Gordon A. MacInnes (born December 4, 1941) is an American Democratic Party politician from New Jersey who has served in both houses of the New Jersey Legislature. MacInnes was elected to the New Jersey General Assembly in 1973 in a heavily Republican Morris County district, as part of the Watergate-driven Democratic landslide of that year. He was defeated in his re-election bid in 1975. In 1993, he won election to the New Jersey Senate in a major upset over incumbent Senate Majority Leader John H. Dorsey, again in a heavily Republican district. He again failed to win re-election in 1997, losing to Republican Anthony Bucco, who continued to hold that Senate seat until his death in 2019.

MacInnes also served as Assistant Commissioner in the New Jersey Department of Education from 2002 to 2007. A resident of Morristown, New Jersey, he was confirmed in 2010 as a member of the Board of Governors of Rutgers University.
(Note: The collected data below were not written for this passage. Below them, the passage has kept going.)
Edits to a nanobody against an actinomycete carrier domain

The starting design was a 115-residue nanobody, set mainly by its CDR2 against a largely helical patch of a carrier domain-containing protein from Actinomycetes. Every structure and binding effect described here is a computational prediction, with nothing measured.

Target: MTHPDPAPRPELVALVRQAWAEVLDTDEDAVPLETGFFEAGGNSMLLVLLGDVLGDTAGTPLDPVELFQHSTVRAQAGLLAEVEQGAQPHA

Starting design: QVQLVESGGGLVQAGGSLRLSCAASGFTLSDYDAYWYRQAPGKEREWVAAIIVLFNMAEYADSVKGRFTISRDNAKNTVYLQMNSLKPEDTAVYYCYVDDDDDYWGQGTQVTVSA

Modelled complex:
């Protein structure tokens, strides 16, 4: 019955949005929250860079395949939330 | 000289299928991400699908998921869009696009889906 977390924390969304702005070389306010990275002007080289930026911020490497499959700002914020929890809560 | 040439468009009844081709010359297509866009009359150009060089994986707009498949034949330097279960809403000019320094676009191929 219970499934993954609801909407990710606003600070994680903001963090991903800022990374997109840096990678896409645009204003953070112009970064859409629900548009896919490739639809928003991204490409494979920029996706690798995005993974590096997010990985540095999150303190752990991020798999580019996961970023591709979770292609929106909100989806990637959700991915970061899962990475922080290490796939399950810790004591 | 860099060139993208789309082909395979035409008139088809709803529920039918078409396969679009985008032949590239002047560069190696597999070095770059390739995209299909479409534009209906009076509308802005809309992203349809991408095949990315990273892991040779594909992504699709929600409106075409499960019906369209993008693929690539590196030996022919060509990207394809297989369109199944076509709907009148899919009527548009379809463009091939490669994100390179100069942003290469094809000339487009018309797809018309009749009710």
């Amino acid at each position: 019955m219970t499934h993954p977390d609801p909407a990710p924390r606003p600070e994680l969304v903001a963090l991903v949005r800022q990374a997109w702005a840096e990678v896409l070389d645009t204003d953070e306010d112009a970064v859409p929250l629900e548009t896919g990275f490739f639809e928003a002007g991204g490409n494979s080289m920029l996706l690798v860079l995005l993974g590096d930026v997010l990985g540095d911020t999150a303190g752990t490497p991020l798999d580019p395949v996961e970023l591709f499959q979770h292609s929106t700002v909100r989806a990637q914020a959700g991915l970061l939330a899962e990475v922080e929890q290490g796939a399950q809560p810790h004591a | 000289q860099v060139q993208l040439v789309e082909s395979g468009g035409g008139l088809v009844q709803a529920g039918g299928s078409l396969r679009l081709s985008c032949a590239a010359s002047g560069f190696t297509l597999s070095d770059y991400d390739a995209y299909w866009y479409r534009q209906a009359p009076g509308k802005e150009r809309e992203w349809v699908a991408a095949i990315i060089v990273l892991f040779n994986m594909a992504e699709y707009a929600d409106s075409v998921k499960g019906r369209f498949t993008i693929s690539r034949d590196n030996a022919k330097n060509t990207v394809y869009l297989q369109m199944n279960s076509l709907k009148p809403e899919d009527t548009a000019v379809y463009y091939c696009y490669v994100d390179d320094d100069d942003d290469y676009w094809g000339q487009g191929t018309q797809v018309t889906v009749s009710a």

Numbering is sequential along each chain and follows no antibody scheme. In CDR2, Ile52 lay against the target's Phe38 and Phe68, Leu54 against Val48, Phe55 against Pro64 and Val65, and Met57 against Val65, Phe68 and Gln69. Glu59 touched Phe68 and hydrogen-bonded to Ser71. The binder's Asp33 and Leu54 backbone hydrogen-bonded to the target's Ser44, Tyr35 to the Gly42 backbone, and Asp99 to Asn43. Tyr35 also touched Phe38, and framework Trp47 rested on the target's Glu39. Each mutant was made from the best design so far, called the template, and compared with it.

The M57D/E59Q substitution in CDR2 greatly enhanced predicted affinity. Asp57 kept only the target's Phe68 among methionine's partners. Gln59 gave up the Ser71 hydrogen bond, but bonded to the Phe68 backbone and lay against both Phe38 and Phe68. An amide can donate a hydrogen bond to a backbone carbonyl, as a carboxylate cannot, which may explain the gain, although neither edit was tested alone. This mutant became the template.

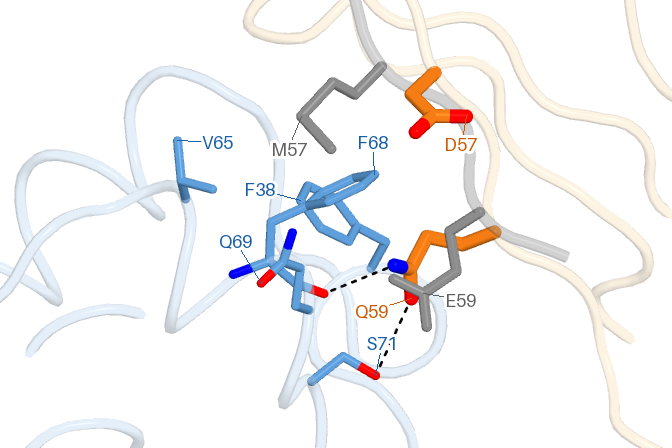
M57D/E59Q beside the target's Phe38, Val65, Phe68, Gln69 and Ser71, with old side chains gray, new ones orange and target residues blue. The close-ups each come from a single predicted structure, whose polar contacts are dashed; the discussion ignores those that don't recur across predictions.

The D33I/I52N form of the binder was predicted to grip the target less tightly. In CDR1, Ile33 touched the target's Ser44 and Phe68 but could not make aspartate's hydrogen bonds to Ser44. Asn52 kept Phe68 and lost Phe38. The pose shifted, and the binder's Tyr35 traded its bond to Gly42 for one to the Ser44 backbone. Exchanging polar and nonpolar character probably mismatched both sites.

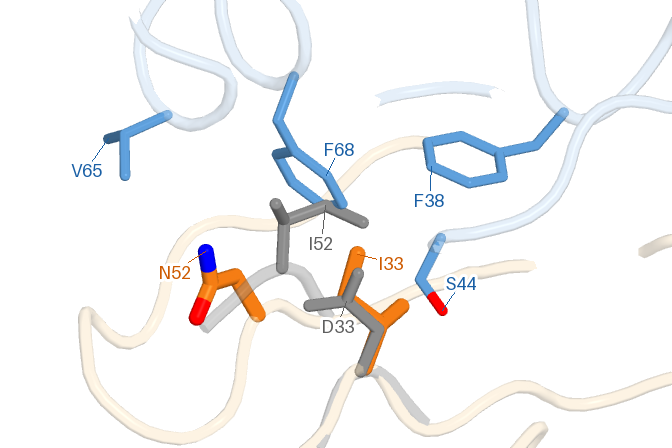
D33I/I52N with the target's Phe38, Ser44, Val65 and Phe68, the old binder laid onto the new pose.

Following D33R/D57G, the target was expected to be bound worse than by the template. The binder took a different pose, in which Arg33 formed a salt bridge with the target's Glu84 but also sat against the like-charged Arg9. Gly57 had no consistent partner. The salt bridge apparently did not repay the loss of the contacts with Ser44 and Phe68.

He also is a former executive director of the New Jersey Network.

MacInnes is the president of New Jersey Policy Perspective, a left-leaning, nonprofit organization that researches and analyzes economic issues. MacInnes is a fellow at the Century Foundation in New York and was a lecturer at the Woodrow Wilson School at Princeton University.

During the administration of President Lyndon B. Johnson, MacInnes was deputy director of the White House Task Force on the Cities.

==Personal life==
He is married to Blair MacInnes, a philanthropist and former teacher who lives in Morris Township and has served on boards for many civic and charitable organizations. They have three sons and nine grandchildren.